- Opening Delimiter -

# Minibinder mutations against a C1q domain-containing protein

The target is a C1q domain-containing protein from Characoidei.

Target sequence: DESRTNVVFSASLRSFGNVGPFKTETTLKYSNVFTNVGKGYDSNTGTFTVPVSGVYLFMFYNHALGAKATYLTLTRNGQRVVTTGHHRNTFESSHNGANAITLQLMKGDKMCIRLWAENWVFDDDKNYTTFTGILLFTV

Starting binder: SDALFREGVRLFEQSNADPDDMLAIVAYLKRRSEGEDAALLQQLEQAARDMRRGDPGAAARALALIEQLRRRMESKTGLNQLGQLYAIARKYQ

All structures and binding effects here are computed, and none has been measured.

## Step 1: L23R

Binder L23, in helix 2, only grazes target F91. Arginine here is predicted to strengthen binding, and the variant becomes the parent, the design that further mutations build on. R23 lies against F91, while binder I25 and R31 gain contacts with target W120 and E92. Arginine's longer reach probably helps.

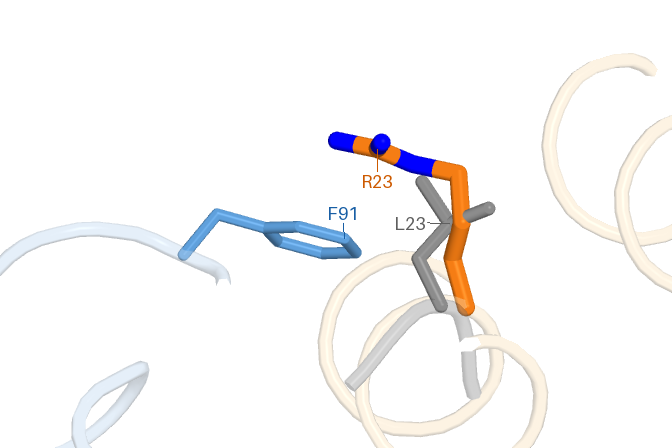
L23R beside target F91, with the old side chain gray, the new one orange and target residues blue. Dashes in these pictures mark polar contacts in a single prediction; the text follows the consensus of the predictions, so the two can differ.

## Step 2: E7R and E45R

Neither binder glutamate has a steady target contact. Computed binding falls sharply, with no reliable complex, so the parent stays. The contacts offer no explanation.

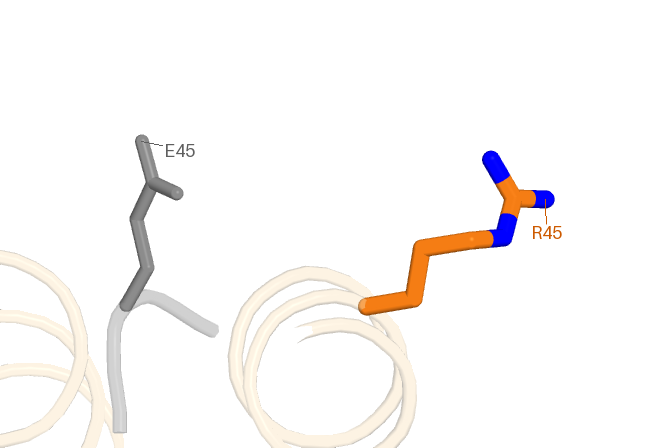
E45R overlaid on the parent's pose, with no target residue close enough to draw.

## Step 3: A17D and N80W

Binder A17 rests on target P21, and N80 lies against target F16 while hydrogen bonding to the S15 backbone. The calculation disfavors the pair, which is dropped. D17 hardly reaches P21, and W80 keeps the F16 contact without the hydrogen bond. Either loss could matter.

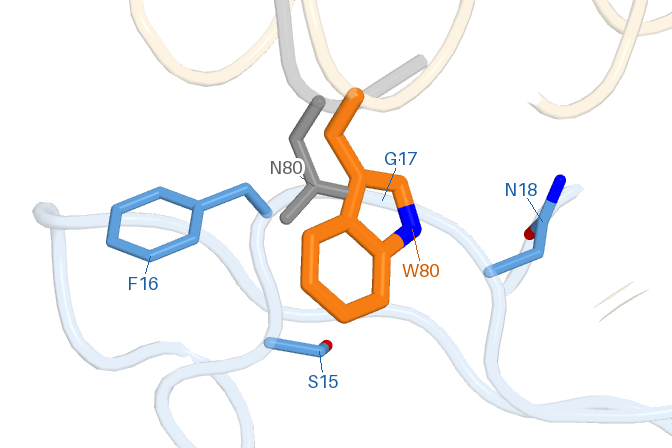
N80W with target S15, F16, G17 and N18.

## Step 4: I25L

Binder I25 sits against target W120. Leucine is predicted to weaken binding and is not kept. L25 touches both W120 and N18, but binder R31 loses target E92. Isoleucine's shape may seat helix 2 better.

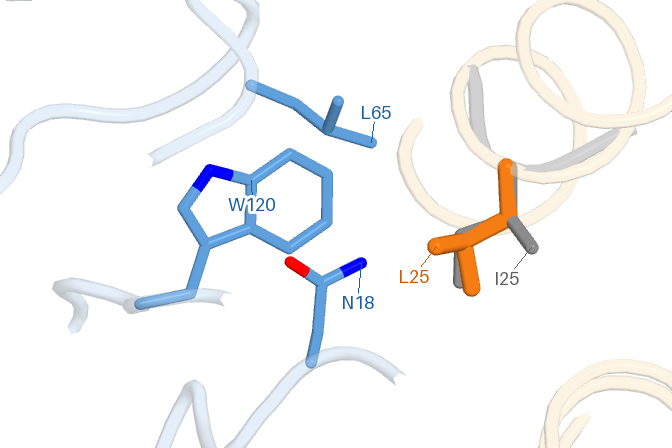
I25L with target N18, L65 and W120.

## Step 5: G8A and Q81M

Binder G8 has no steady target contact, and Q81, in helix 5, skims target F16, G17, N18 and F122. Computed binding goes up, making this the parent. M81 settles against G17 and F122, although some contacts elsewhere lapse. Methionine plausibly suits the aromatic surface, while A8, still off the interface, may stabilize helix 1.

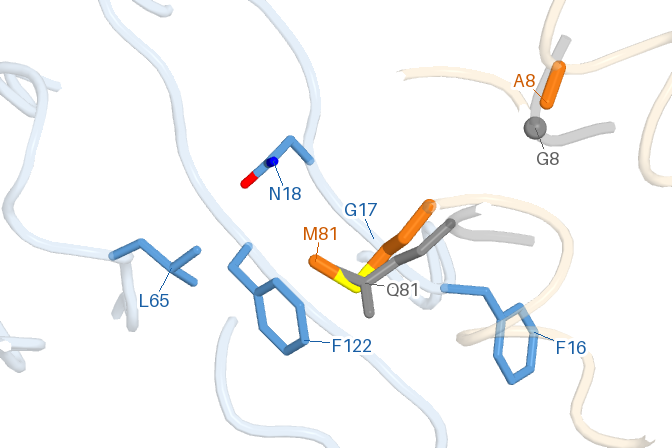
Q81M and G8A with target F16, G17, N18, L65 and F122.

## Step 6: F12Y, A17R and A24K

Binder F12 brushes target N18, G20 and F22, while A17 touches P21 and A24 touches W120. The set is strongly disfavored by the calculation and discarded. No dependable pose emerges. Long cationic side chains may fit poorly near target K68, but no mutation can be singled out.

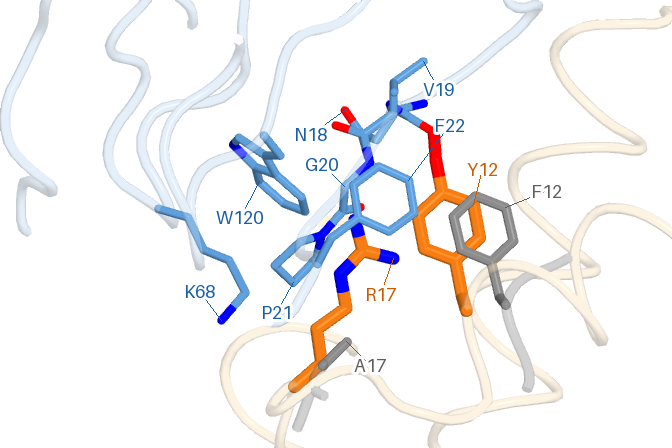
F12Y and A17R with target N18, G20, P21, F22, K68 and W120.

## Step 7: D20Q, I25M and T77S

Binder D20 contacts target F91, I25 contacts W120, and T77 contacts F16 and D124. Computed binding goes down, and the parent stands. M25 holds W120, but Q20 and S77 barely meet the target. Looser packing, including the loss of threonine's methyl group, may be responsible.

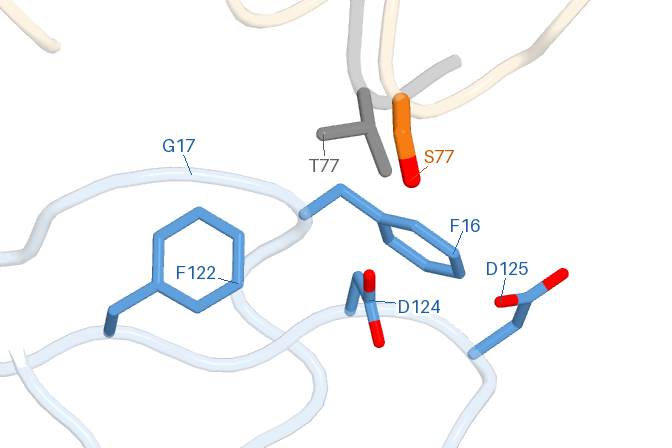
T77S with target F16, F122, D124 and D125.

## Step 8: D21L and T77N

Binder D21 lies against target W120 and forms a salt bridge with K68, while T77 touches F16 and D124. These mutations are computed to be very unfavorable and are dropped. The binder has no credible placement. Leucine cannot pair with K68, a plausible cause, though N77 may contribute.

- Closing Delimiter -
- Opening Delimiter -

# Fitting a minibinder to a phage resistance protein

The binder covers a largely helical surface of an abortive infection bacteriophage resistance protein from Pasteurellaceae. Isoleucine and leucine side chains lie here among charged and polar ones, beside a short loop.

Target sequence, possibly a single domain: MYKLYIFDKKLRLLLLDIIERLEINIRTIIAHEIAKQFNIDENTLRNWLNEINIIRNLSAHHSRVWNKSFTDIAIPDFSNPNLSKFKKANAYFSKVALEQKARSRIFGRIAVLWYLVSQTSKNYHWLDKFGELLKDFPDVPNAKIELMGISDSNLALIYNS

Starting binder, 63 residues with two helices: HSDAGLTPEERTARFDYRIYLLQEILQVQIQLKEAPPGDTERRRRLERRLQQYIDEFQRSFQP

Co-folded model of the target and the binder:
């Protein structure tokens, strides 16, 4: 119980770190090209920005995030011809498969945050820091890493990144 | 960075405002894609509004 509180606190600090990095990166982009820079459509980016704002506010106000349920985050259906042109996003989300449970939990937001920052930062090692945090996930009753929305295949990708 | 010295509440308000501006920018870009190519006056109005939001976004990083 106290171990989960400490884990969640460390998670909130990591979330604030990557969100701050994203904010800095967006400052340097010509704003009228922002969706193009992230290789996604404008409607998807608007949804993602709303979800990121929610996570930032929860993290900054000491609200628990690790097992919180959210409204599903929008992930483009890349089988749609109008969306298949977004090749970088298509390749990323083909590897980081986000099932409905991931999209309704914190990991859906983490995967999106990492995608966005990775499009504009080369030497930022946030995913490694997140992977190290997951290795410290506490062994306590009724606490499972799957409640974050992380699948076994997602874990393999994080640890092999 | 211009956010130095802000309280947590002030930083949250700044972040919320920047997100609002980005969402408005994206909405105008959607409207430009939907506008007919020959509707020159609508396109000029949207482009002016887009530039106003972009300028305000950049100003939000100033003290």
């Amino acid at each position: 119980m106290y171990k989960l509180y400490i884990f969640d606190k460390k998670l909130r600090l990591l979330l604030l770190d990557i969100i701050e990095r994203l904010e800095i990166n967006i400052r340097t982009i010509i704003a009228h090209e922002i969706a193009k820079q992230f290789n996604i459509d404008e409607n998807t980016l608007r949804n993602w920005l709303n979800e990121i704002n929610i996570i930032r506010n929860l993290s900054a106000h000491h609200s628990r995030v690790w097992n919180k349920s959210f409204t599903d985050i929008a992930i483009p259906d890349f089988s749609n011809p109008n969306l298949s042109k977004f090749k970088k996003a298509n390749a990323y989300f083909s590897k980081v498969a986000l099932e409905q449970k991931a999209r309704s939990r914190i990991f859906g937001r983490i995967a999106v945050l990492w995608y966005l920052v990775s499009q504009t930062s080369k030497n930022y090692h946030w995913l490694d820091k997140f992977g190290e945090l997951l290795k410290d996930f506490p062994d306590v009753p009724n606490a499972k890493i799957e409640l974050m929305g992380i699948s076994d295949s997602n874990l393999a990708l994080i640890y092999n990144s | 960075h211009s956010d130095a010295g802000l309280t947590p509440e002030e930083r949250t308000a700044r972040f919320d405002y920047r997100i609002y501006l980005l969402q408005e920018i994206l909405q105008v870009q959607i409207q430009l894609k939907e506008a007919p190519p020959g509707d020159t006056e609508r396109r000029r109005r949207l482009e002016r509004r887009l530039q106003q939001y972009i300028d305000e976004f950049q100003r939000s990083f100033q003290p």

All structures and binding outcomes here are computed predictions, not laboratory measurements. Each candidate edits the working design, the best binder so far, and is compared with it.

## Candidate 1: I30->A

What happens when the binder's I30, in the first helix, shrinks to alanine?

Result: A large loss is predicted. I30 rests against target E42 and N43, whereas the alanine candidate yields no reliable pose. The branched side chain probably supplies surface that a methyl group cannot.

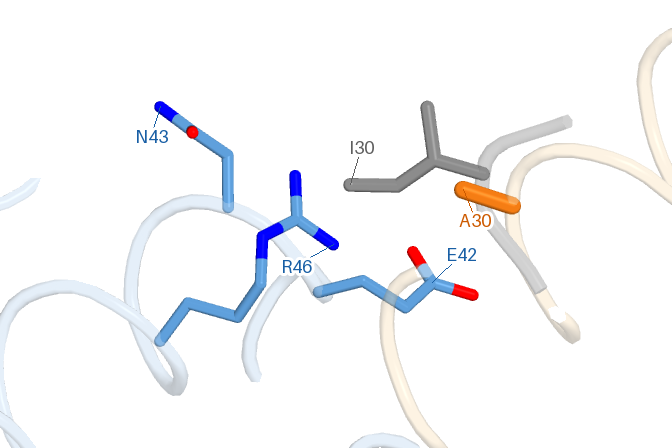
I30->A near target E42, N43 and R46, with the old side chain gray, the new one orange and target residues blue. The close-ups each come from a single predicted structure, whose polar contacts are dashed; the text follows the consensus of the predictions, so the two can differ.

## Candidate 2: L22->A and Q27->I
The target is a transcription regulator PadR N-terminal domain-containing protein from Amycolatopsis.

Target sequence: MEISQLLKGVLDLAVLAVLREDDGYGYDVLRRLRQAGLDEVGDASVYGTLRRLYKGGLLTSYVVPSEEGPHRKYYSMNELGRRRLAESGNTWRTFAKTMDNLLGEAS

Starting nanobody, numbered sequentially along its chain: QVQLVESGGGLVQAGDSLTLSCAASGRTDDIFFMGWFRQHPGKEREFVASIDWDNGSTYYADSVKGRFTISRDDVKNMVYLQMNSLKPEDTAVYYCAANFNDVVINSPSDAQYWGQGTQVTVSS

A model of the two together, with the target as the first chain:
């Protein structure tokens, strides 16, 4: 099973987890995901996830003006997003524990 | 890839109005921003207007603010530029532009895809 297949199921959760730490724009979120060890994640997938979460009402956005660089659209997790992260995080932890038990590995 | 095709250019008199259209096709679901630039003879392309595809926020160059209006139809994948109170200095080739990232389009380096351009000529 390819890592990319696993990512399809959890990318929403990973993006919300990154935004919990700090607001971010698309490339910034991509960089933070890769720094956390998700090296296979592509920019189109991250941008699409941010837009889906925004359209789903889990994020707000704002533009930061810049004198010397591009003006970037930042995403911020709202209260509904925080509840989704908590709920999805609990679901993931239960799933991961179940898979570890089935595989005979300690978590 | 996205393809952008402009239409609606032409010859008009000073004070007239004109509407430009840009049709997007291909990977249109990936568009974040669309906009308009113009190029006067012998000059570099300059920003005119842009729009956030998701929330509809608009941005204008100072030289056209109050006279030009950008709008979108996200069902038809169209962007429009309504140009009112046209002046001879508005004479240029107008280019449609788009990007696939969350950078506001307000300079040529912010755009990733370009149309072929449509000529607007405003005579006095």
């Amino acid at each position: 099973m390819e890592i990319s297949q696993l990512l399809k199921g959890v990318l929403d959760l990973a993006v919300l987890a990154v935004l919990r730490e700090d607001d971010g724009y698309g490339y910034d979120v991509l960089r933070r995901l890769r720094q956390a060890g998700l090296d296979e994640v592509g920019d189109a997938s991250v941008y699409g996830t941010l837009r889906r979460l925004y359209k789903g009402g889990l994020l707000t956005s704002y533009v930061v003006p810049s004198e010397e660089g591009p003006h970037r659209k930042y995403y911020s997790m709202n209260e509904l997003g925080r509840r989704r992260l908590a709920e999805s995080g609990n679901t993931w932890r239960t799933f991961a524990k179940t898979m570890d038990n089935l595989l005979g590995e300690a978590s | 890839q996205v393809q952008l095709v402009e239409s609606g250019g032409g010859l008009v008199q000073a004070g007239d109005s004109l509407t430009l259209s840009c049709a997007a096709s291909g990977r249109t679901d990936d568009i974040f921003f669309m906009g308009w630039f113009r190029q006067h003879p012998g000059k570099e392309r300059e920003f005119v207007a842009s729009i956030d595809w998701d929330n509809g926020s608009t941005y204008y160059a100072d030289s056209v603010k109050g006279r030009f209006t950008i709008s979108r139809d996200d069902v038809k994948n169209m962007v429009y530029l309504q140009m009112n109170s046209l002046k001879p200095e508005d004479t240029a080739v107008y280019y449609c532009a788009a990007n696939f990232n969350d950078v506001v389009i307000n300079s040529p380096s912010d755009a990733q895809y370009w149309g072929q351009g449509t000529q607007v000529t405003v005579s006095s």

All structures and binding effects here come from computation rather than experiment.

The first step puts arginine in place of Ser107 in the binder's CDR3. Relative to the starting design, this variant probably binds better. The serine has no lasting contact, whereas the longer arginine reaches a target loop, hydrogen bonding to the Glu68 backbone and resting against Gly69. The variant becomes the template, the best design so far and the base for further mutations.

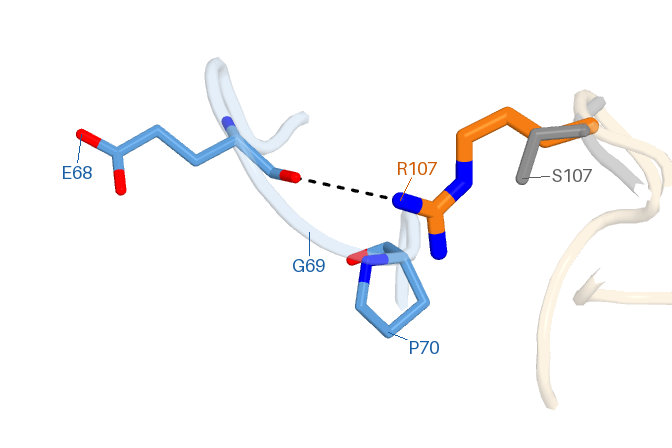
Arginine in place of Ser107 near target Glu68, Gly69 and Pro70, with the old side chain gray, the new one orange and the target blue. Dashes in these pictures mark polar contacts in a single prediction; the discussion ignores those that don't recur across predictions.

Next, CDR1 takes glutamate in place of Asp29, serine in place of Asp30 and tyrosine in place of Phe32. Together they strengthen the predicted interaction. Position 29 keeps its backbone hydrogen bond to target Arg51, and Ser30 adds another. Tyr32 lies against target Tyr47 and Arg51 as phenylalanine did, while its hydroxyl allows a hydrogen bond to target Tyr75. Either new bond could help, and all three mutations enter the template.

- Closing Delimiter -
- Opening Delimiter -

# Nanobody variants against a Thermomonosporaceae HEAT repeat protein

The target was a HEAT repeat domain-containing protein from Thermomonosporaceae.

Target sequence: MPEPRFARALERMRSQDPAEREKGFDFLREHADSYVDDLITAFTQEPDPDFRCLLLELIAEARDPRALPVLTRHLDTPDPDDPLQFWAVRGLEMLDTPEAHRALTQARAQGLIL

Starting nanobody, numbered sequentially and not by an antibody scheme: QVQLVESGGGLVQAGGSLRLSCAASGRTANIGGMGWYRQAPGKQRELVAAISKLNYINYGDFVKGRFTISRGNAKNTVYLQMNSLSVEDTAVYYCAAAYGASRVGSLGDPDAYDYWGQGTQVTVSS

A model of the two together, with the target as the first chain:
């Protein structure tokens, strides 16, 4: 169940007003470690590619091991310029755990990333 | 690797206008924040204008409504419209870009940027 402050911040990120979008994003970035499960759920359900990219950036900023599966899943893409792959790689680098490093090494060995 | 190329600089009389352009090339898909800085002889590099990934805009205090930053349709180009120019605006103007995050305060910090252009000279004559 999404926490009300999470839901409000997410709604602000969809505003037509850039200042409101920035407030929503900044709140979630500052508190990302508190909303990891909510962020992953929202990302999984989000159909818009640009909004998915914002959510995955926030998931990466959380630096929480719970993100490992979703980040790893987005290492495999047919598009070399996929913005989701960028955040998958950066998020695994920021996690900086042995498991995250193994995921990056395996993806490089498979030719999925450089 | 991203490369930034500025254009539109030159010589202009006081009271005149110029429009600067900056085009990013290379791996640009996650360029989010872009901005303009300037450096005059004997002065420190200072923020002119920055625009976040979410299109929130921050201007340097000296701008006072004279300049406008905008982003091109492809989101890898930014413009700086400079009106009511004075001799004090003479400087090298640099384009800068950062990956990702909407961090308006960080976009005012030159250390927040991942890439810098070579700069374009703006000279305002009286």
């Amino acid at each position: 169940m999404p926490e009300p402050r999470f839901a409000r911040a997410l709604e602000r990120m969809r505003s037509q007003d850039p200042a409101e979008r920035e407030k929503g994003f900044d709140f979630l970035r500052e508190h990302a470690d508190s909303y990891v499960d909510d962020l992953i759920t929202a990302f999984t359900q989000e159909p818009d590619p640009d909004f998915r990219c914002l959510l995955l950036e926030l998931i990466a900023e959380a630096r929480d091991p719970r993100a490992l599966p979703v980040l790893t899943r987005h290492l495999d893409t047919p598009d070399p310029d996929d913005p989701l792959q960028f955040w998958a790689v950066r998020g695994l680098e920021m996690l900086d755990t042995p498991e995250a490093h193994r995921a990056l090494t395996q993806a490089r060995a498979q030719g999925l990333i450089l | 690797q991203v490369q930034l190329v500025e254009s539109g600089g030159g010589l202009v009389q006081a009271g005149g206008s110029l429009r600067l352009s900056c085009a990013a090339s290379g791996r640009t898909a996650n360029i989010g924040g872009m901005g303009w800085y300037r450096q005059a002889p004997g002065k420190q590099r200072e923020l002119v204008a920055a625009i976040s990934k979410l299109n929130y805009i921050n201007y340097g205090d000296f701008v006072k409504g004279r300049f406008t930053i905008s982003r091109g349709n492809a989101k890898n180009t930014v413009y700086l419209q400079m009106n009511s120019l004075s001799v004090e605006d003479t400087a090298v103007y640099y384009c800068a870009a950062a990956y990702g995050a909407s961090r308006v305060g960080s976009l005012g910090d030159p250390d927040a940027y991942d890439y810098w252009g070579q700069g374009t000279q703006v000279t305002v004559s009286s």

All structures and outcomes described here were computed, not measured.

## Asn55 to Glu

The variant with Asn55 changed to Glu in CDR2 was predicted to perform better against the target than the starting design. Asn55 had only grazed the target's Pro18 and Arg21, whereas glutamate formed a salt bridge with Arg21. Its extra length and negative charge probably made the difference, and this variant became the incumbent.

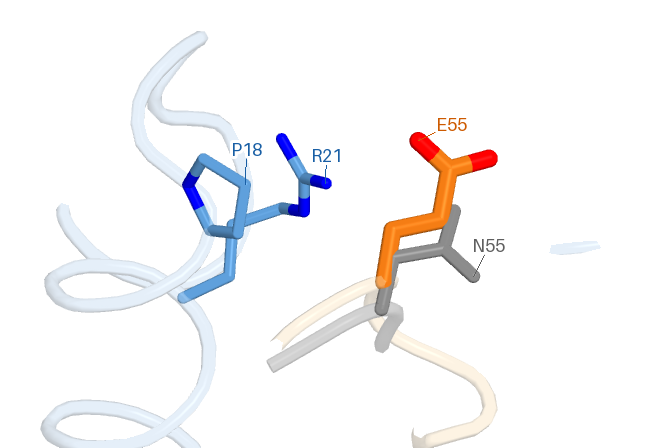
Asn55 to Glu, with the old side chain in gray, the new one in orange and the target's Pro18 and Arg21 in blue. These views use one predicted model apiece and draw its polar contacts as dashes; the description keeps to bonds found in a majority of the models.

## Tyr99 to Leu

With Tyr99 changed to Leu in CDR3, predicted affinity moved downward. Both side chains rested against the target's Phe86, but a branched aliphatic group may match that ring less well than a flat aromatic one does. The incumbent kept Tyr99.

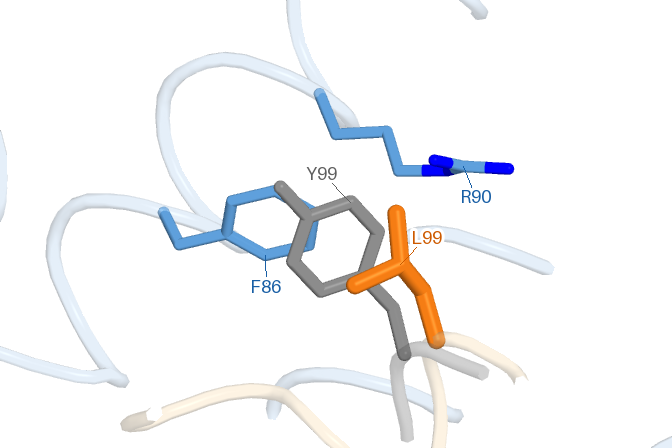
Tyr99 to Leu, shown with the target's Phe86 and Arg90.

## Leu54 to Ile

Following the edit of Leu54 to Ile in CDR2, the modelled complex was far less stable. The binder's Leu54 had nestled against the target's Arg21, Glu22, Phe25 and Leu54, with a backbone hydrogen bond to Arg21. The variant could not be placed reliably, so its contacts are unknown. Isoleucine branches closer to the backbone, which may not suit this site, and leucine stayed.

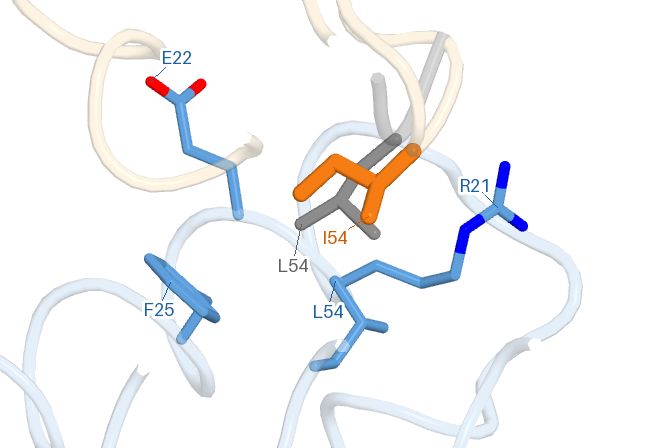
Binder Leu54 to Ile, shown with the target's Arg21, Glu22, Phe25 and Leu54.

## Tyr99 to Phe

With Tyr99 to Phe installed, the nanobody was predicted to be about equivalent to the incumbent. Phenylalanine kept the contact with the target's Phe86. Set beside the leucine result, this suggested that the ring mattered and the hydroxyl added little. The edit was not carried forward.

- Closing Delimiter -

Above are some records; extract exactly the lines from the one containing "E45R overlaid on" through the one containing "## Step 4: I25L" and drop the pictures.

E45R overlaid on the parent's pose, with no target residue close enough to draw.

## Step 3: A17D and N80W

Binder A17 rests on target P21, and N80 lies against target F16 while hydrogen bonding to the S15 backbone. The calculation disfavors the pair, which is dropped. D17 hardly reaches P21, and W80 keeps the F16 contact without the hydrogen bond. Either loss could matter.

N80W with target S15, F16, G17 and N18.

## Step 4: I25L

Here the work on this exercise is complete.